◆ YOUR OBJECTIVE
When you copy the material below, keep every line exact and drop the pictures.

◆ EXERCISE DATA
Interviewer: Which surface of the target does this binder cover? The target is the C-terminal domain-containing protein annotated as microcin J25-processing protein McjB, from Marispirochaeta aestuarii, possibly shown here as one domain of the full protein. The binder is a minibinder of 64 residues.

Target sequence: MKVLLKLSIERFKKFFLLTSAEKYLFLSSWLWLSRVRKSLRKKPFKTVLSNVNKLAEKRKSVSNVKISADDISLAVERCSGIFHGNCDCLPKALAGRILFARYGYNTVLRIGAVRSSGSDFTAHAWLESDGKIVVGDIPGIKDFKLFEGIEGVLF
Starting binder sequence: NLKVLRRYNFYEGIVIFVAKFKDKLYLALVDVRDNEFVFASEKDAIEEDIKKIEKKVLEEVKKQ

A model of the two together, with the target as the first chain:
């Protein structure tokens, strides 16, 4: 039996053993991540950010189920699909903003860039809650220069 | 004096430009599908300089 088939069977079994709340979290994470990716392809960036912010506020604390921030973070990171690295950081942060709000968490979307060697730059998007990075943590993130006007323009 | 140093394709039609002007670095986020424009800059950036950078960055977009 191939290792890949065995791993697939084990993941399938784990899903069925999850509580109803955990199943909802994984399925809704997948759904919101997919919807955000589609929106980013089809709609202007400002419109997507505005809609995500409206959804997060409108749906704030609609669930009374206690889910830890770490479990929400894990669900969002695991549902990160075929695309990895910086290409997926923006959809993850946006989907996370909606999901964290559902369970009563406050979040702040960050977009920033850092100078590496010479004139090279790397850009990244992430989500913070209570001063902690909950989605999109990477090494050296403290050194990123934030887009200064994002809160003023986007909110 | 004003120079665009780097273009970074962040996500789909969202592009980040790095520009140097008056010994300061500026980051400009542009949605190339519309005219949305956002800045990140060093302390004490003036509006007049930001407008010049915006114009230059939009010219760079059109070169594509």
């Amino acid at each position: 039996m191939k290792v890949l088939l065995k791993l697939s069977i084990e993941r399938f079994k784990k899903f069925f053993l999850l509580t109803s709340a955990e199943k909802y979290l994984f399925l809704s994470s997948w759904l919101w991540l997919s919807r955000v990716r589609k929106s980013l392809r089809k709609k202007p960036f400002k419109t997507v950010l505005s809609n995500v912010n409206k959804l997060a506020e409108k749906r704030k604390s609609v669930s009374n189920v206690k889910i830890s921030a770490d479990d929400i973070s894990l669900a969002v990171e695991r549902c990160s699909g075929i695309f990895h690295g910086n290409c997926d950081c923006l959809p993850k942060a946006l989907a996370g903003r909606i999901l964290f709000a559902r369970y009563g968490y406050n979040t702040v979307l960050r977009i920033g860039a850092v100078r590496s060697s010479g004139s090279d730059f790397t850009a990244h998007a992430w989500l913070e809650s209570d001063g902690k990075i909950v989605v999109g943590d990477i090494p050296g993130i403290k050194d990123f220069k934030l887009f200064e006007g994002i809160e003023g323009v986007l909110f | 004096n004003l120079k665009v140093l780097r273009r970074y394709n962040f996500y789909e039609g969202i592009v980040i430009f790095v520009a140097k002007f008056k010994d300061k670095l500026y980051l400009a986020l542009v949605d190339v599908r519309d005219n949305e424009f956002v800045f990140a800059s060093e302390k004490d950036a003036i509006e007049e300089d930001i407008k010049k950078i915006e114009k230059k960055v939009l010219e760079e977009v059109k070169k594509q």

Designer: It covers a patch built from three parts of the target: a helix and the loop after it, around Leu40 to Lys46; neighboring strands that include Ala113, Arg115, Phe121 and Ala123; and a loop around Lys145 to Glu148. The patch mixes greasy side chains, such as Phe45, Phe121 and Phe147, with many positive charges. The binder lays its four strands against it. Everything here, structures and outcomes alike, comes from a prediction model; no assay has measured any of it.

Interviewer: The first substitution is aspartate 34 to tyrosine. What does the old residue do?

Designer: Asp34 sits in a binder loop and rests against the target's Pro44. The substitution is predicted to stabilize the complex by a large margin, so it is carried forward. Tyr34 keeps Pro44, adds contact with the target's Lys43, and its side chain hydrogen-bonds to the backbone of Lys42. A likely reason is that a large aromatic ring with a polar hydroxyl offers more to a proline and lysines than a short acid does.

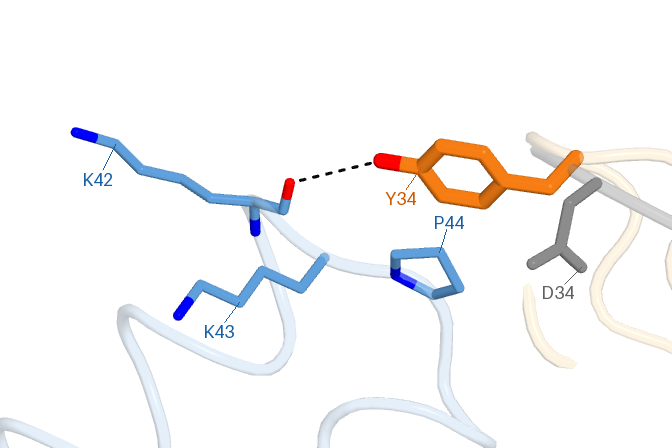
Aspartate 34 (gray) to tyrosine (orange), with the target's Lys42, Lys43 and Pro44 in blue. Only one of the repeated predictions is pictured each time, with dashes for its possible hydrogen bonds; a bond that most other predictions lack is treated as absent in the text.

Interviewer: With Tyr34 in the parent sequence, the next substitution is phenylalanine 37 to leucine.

◆ WRITTEN SOLUTION
Interviewer: Which surface of the target does this binder cover? The target is the C-terminal domain-containing protein annotated as microcin J25-processing protein McjB, from Marispirochaeta aestuarii, possibly shown here as one domain of the full protein. The binder is a minibinder of 64 residues.

Target sequence: MKVLLKLSIERFKKFFLLTSAEKYLFLSSWLWLSRVRKSLRKKPFKTVLSNVNKLAEKRKSVSNVKISADDISLAVERCSGIFHGNCDCLPKALAGRILFARYGYNTVLRIGAVRSSGSDFTAHAWLESDGKIVVGDIPGIKDFKLFEGIEGVLF
Starting binder sequence: NLKVLRRYNFYEGIVIFVAKFKDKLYLALVDVRDNEFVFASEKDAIEEDIKKIEKKVLEEVKKQ

A model of the two together, with the target as the first chain:
């Protein structure tokens, strides 16, 4: 039996053993991540950010189920699909903003860039809650220069 | 004096430009599908300089 088939069977079994709340979290994470990716392809960036912010506020604390921030973070990171690295950081942060709000968490979307060697730059998007990075943590993130006007323009 | 140093394709039609002007670095986020424009800059950036950078960055977009 191939290792890949065995791993697939084990993941399938784990899903069925999850509580109803955990199943909802994984399925809704997948759904919101997919919807955000589609929106980013089809709609202007400002419109997507505005809609995500409206959804997060409108749906704030609609669930009374206690889910830890770490479990929400894990669900969002695991549902990160075929695309990895910086290409997926923006959809993850946006989907996370909606999901964290559902369970009563406050979040702040960050977009920033850092100078590496010479004139090279790397850009990244992430989500913070209570001063902690909950989605999109990477090494050296403290050194990123934030887009200064994002809160003023986007909110 | 004003120079665009780097273009970074962040996500789909969202592009980040790095520009140097008056010994300061500026980051400009542009949605190339519309005219949305956002800045990140060093302390004490003036509006007049930001407008010049915006114009230059939009010219760079059109070169594509």
């Amino acid at each position: 039996m191939k290792v890949l088939l065995k791993l697939s069977i084990e993941r399938f079994k784990k899903f069925f053993l999850l509580t109803s709340a955990e199943k909802y979290l994984f399925l809704s994470s997948w759904l919101w991540l997919s919807r955000v990716r589609k929106s980013l392809r089809k709609k202007p960036f400002k419109t997507v950010l505005s809609n995500v912010n409206k959804l997060a506020e409108k749906r704030k604390s609609v669930s009374n189920v206690k889910i830890s921030a770490d479990d929400i973070s894990l669900a969002v990171e695991r549902c990160s699909g075929i695309f990895h690295g910086n290409c997926d950081c923006l959809p993850k942060a946006l989907a996370g903003r909606i999901l964290f709000a559902r369970y009563g968490y406050n979040t702040v979307l960050r977009i920033g860039a850092v100078r590496s060697s010479g004139s090279d730059f790397t850009a990244h998007a992430w989500l913070e809650s209570d001063g902690k990075i909950v989605v999109g943590d990477i090494p050296g993130i403290k050194d990123f220069k934030l887009f200064e006007g994002i809160e003023g323009v986007l909110f | 004096n004003l120079k665009v140093l780097r273009r970074y394709n962040f996500y789909e039609g969202i592009v980040i430009f790095v520009a140097k002007f008056k010994d300061k670095l500026y980051l400009a986020l542009v949605d190339v599908r519309d005219n949305e424009f956002v800045f990140a800059s060093e302390k004490d950036a003036i509006e007049e300089d930001i407008k010049k950078i915006e114009k230059k960055v939009l010219e760079e977009v059109k070169k594509q």

Designer: It covers a patch built from three parts of the target: a helix and the loop after it, around Leu40 to Lys46; neighboring strands that include Ala113, Arg115, Phe121 and Ala123; and a loop around Lys145 to Glu148. The patch mixes greasy side chains, such as Phe45, Phe121 and Phe147, with many positive charges. The binder lays its four strands against it. Everything here, structures and outcomes alike, comes from a prediction model; no assay has measured any of it.

Interviewer: The first substitution is aspartate 34 to tyrosine. What does the old residue do?

Designer: Asp34 sits in a binder loop and rests against the target's Pro44. The substitution is predicted to stabilize the complex by a large margin, so it is carried forward. Tyr34 keeps Pro44, adds contact with the target's Lys43, and its side chain hydrogen-bonds to the backbone of Lys42. A likely reason is that a large aromatic ring with a polar hydroxyl offers more to a proline and lysines than a short acid does.

Aspartate 34 (gray) to tyrosine (orange), with the target's Lys42, Lys43 and Pro44 in blue. Only one of the repeated predictions is pictured each time, with dashes for its possible hydrogen bonds; a bond that most other predictions lack is treated as absent in the text.

Interviewer: With Tyr34 in the parent sequence, the next substitution is phenylalanine 37 to leucine.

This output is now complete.